At Seventeen, the September back-to-school issue had about 25 percent more pages than a normal issue, with no additional help other than an army of summer interns. “It’s a brutal grind,” said Ann Shoket, the magazine’s editor in chief. “When Friday afternoon rolls around, I can hear everyone’s cellphones ringing, and I see the resignation in their faces because we’ve got to ship more pages.”

Ms. Byrd, of Glamour, had her strategy figured out this year. She left for a two-week vacation in late April, before her magazine’s fall issues started production, editing and turning in her stories before flying to a wedding in Greece. “When I came back, we had a new creative director,” she said — and a complete redesign of the magazine. That meant Ms. Byrd had to rethink and rework articles that she had thought she’d finished. “You come back from vacation like, la-di-dah — oh, O.K.,” she said.

This year, Ms. Shoket took work with her to the Hamptons on Fourth of July weekend. (“It’s the chic new accessory — page proofs,” she said.) Cindi Leive, the editor in chief of Glamour, said she hasn’t had a Fourth of July since 1992.

Still, another tradition in magazine publishing — top editors leaving early while underlings are left behind — hasn’t entirely been overturned. Earlier this summer, the glass hives within the Hearst Tower on Eighth Avenue buzzed with drones working late, yet Amy Gross, the editor in chief of O, could be seen going down the lobby escalator more than one Thursday afternoon, a bright yellow rolling bag in tow. (Ms. Gross, who retired this month, traveled often on business, said a spokeswoman for the magazine. “If someone saw her with a suitcase, that would not have been the least bit unusual,” she said.)

While publishing companies attribute the changes in summer hours to everything from fluctuations in printing schedules to, at Martha Stewart Living Omnimedia, increased business in both its media and retail areas, publishing insiders suspect other forces are at play. In the tough economy, it’s more about squeezing as much as possible from fewer employees, some say, and jobs are so scarce that nobody is going to complain.
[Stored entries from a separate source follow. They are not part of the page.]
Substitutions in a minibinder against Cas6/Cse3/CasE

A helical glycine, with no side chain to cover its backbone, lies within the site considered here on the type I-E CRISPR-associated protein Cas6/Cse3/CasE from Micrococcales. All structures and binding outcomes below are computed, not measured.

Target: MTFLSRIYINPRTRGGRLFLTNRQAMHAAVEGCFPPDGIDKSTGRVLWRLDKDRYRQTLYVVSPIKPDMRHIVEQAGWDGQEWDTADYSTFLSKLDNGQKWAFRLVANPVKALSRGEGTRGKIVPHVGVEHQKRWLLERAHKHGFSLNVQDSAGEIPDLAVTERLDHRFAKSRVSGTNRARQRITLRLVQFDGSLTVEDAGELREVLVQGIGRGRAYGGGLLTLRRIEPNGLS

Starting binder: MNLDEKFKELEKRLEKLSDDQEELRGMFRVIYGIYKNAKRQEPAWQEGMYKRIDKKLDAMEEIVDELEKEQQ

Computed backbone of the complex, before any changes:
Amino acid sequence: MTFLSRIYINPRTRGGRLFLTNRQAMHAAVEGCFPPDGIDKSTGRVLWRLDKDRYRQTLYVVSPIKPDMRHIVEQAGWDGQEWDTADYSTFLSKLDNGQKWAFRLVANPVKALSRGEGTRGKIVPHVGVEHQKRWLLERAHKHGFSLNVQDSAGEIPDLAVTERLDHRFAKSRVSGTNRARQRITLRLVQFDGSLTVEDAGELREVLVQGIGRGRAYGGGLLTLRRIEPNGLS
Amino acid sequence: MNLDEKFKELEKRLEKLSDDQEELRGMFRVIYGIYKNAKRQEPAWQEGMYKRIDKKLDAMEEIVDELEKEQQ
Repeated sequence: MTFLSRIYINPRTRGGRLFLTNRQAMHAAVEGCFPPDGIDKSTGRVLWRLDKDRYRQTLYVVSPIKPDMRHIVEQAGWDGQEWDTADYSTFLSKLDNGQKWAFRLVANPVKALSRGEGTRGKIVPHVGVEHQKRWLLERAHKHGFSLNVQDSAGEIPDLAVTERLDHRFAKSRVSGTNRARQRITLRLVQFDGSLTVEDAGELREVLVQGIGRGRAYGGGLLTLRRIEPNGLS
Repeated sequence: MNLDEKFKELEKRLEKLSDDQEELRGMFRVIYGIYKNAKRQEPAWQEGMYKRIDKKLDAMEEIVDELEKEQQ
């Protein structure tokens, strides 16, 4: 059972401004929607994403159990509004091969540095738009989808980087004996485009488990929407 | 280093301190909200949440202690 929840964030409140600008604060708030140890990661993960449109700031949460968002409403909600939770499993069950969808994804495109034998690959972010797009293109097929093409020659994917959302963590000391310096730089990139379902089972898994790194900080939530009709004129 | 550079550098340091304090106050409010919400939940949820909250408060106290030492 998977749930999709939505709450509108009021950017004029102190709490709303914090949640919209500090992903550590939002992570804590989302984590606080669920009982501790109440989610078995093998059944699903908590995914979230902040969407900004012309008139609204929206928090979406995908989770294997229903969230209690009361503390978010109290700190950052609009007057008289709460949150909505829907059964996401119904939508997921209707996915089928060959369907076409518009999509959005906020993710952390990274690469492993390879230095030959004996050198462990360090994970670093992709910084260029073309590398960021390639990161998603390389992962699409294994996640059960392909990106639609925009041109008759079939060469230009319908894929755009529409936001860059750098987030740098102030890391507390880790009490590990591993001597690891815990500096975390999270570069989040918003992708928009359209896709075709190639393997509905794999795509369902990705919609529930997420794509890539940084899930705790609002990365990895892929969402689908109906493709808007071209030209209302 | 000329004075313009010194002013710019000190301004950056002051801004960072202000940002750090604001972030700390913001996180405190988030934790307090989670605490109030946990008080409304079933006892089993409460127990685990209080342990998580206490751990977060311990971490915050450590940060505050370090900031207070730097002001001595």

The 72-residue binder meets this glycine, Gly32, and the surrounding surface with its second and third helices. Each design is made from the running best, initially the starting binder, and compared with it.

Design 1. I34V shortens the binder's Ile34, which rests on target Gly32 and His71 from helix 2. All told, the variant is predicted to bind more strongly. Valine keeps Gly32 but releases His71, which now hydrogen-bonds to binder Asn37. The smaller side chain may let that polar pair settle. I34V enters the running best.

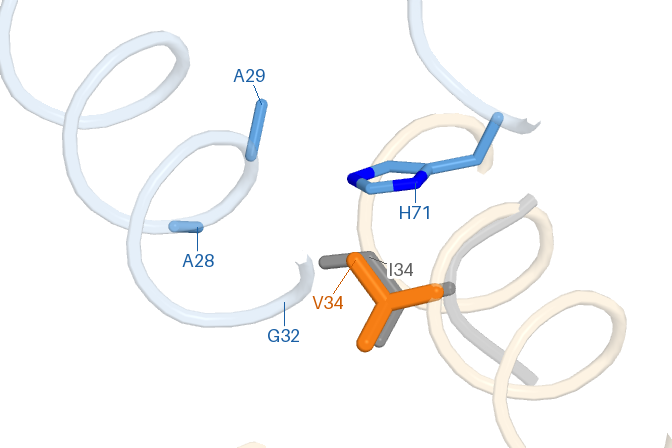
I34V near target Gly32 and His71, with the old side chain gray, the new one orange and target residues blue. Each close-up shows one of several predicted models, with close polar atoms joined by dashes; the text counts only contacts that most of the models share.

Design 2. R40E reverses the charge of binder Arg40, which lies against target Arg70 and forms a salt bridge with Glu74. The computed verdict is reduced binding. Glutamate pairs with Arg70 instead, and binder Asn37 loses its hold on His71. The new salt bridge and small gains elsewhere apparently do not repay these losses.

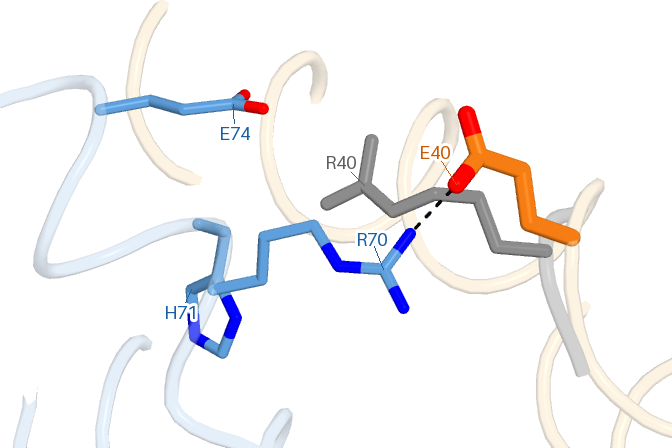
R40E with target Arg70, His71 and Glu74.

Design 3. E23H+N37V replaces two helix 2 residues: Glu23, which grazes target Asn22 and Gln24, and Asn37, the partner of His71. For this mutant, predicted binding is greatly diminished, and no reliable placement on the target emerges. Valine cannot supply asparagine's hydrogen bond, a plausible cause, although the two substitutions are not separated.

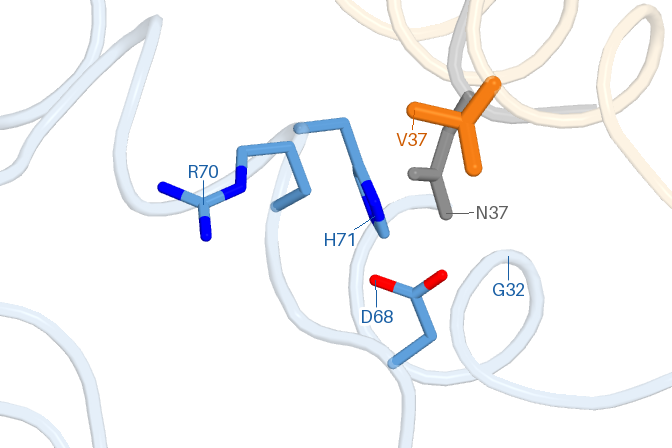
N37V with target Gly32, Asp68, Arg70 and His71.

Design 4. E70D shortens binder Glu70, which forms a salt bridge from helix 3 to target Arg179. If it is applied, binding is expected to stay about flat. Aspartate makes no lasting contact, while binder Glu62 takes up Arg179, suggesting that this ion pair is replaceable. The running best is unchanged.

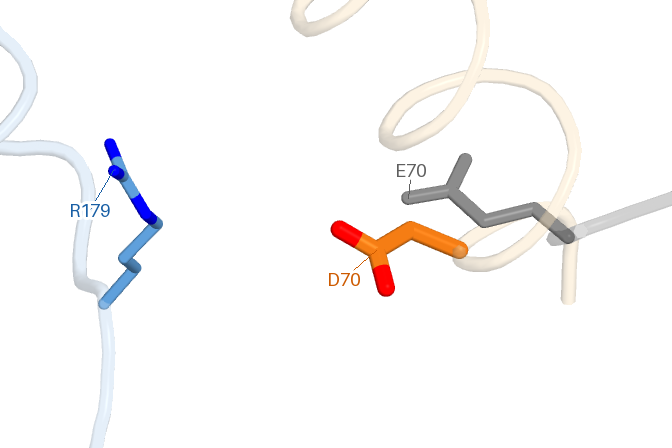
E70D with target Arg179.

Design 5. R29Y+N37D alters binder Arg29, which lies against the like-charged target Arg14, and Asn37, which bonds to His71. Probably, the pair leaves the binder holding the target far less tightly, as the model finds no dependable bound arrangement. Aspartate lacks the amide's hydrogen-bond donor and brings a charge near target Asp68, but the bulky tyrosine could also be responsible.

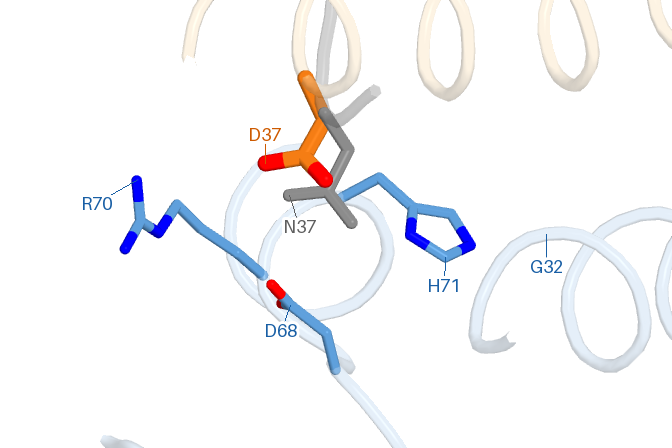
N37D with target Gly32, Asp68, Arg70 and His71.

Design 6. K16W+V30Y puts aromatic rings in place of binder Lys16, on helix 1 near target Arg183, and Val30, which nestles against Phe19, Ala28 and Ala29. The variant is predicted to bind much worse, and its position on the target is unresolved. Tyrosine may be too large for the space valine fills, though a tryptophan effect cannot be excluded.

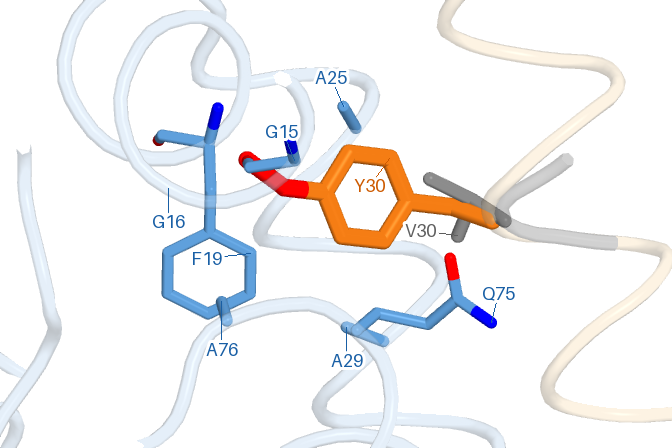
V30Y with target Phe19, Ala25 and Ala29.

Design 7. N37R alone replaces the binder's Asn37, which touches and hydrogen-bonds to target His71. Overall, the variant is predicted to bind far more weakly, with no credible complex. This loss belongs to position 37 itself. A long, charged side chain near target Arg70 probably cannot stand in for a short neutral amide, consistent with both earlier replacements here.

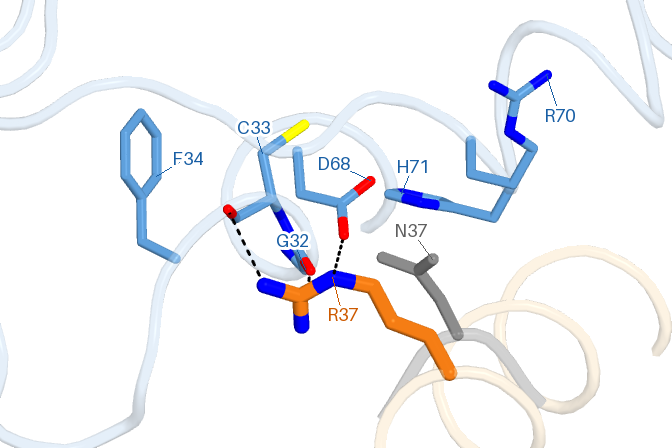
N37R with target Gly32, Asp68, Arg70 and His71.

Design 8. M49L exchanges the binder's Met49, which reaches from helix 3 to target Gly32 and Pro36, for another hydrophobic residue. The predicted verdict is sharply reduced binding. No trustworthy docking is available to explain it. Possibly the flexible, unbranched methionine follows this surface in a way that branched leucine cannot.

Shea Daspin is one who’s not complaining. An intern at Interview and new to the city, she has worked long hours on the culture magazine’s September fashion issue. “Obviously I like to get out when it’s light out so I can go for a run or something, but I don’t mind if my internship takes up my whole day,” she said. “I don’t go to the Hamptons or anything.”

Fashion and beauty magazine employees also get perks those at other companies don’t enjoy. In Style gives its people summer goody bags, which this year included books, bronzer and a Rihanna CD. At Marie Claire, Joyce Corrigan, senior editor at large, said that the beauty department is always setting out free sunscreen and that there is “a ridiculous amount of chocolate around to keep the energy up.”

Still, some can’t shake the feeling that summer shouldn’t be this way. An intern at Condé Nast is envious of friends with internships in other fields. “They’re out having their cool New York summer,” the intern said in an e-mail message. “Those of us in the magazine world are here past dinner, and then by the time we leave are far too tired to go out drinking. I guess it’s a good thing. It’s an honor that they take us seriously enough to work us this hard. But, man, I’d love a nap.”